Find every line in the data that contains the word "falls". Return each of those lines.

┏━━

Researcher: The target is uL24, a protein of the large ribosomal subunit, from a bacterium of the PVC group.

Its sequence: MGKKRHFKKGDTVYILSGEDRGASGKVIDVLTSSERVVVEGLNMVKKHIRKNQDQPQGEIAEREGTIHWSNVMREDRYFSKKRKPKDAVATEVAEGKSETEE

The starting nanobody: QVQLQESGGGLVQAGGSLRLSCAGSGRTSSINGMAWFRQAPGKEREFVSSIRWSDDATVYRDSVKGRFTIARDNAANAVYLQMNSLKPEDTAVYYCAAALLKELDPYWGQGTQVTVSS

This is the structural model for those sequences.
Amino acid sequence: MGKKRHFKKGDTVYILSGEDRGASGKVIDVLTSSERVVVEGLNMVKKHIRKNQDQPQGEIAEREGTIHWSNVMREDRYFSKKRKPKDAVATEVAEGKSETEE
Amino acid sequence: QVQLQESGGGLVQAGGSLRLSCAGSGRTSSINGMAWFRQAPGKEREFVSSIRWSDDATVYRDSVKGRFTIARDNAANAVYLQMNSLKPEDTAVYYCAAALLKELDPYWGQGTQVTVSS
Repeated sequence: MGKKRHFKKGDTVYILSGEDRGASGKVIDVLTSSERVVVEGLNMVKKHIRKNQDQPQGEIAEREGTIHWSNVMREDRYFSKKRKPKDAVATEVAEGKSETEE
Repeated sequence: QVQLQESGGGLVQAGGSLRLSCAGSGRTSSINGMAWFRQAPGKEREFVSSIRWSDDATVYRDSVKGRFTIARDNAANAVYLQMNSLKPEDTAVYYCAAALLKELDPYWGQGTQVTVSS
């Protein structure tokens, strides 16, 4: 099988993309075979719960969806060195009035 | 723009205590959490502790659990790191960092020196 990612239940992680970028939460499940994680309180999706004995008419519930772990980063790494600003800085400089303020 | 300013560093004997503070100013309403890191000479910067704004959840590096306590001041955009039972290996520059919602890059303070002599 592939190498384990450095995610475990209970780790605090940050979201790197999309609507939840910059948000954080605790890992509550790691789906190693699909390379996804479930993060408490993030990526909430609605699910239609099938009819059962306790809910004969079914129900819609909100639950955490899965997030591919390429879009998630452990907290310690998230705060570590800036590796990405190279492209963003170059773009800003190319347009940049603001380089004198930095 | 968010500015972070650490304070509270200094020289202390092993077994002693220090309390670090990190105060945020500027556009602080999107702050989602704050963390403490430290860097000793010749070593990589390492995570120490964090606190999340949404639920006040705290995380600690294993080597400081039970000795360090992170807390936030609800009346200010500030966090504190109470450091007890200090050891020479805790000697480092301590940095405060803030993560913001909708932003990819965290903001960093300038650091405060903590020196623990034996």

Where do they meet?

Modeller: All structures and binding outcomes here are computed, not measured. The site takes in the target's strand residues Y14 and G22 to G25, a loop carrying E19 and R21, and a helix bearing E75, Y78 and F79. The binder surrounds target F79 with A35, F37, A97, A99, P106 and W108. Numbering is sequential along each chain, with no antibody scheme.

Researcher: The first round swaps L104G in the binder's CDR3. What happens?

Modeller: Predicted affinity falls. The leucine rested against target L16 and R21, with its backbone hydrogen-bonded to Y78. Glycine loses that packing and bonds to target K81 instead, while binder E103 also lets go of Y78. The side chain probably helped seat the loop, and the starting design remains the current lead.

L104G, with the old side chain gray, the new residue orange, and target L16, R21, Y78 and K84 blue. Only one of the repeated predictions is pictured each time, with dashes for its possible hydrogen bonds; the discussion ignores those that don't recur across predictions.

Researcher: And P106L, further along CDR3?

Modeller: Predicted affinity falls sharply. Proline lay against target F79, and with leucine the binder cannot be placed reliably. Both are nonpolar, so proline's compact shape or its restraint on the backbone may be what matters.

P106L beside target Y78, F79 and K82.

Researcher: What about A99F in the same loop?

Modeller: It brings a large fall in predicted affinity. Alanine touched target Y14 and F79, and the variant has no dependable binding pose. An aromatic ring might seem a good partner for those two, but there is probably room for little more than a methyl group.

┗━━

> **RESULT**
Modeller: Predicted affinity falls. The leucine rested against target L16 and R21, with its backbone hydrogen-bonded to Y78. Glycine loses that packing and bonds to target K81 instead, while binder E103 also lets go of Y78. The side chain probably helped seat the loop, and the starting design remains the current lead.
Modeller: Predicted affinity falls sharply. Proline lay against target F79, and with leucine the binder cannot be placed reliably. Both are nonpolar, so proline's compact shape or its restraint on the backbone may be what matters.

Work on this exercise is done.